Library in Aleppo, Syria

The National Library of Aleppo (دار الكتب الوطنية) is a Syrian national library in the northern city of Aleppo. It was opened in 1924, at the Islamic awqaf department in Khan al-Jumrok at the time of the French Mandate.

==History==
In 1924, a decision to open a national library in Aleppo was passed by the central government in Damascus to become a branch of the Arab Scientific Academy. Sheikh Kamel al-Ghazzi became the first director of the library.

In 1937, the construction of the new library building was set in the Bab al-Faraj square, adjacent to the famous clock tower.
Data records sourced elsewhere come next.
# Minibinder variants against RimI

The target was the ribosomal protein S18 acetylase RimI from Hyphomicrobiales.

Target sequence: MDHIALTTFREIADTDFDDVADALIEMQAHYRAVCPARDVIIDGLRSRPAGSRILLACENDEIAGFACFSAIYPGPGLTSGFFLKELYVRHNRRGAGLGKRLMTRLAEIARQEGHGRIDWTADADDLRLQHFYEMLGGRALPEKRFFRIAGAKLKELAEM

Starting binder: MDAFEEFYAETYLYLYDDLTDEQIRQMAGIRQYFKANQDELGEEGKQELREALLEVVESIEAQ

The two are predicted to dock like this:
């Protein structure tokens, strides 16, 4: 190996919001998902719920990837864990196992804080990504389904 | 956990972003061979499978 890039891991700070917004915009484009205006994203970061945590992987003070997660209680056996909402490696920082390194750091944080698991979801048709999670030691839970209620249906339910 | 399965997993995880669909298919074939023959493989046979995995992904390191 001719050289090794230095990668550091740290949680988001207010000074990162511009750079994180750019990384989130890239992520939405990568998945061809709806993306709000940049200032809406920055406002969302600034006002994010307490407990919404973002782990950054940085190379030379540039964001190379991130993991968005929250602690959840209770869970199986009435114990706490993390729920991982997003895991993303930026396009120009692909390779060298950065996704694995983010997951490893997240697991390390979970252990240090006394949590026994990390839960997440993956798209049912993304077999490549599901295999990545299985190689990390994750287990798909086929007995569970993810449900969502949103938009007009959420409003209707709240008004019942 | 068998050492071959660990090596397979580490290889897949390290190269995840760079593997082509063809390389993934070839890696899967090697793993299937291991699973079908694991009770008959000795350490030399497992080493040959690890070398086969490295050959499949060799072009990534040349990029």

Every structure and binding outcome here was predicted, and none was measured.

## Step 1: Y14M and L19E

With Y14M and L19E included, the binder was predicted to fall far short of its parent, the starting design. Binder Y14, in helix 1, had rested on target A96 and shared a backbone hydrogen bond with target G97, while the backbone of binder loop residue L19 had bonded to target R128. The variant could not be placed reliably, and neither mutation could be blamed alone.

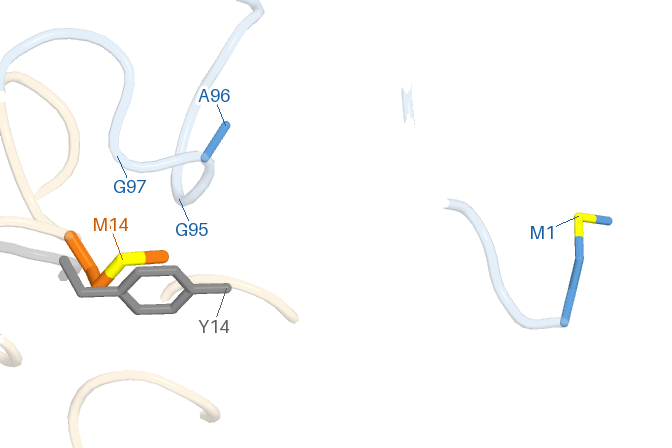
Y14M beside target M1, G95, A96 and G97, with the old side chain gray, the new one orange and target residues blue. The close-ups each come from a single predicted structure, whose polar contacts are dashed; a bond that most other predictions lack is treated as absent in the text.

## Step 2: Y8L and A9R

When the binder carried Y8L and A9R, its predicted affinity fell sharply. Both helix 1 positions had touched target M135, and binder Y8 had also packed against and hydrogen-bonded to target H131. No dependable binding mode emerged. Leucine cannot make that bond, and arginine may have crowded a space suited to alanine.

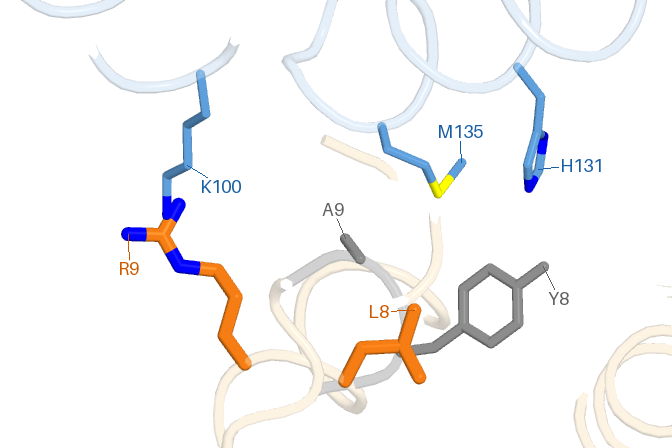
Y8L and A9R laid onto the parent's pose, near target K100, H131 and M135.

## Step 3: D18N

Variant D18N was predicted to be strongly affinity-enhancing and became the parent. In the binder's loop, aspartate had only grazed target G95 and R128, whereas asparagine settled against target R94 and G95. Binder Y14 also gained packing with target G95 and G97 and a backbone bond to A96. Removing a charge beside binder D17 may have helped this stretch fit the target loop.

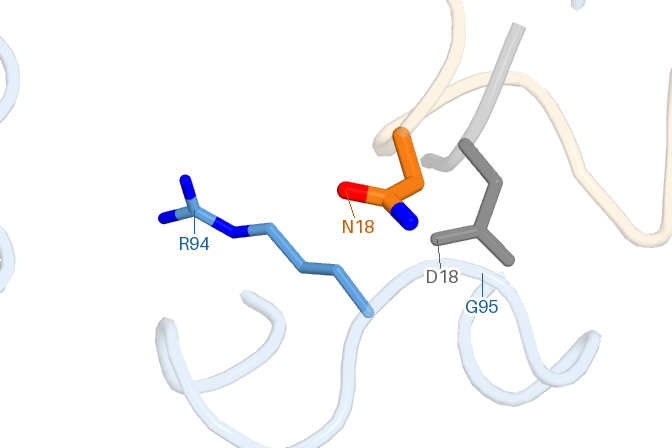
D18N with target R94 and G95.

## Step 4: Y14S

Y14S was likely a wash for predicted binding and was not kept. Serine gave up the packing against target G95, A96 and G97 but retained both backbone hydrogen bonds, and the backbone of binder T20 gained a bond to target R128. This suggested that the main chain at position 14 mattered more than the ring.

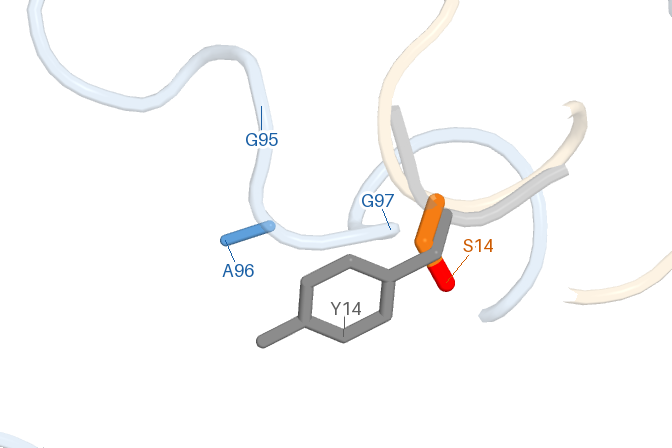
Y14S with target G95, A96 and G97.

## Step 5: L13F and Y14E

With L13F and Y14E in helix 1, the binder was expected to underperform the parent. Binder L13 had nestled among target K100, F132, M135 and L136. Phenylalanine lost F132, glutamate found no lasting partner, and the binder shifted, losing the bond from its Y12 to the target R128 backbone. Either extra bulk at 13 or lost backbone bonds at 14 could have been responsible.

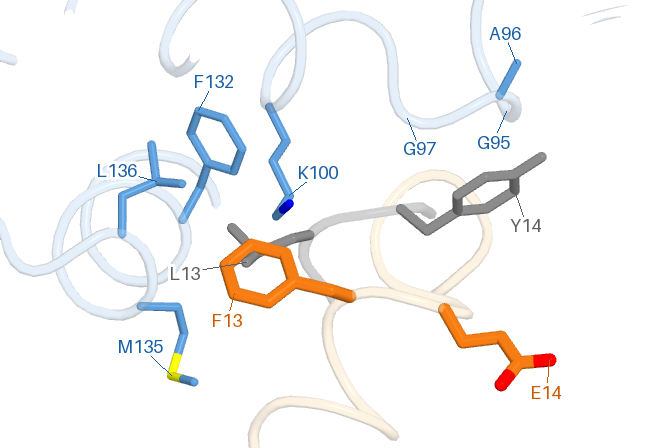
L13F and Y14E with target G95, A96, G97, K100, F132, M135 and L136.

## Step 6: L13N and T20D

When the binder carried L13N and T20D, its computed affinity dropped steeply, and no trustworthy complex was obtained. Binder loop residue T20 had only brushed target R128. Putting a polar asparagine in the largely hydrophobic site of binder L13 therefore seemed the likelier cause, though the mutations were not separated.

The construction was completed in 1939. The inauguration of the new library building was delayed due to the circumstances during World War II. Finally, on 4 December 1945, the new building was opened by the efforts of the Aleppo governor prince Mustafa al-Shihabi, with a collection of 6,000 books.

The library remained under the administration of the Aleppo municipality until 1954 when the building was redeveloped and became under the direct administration of the Syrian Ministry of Culture.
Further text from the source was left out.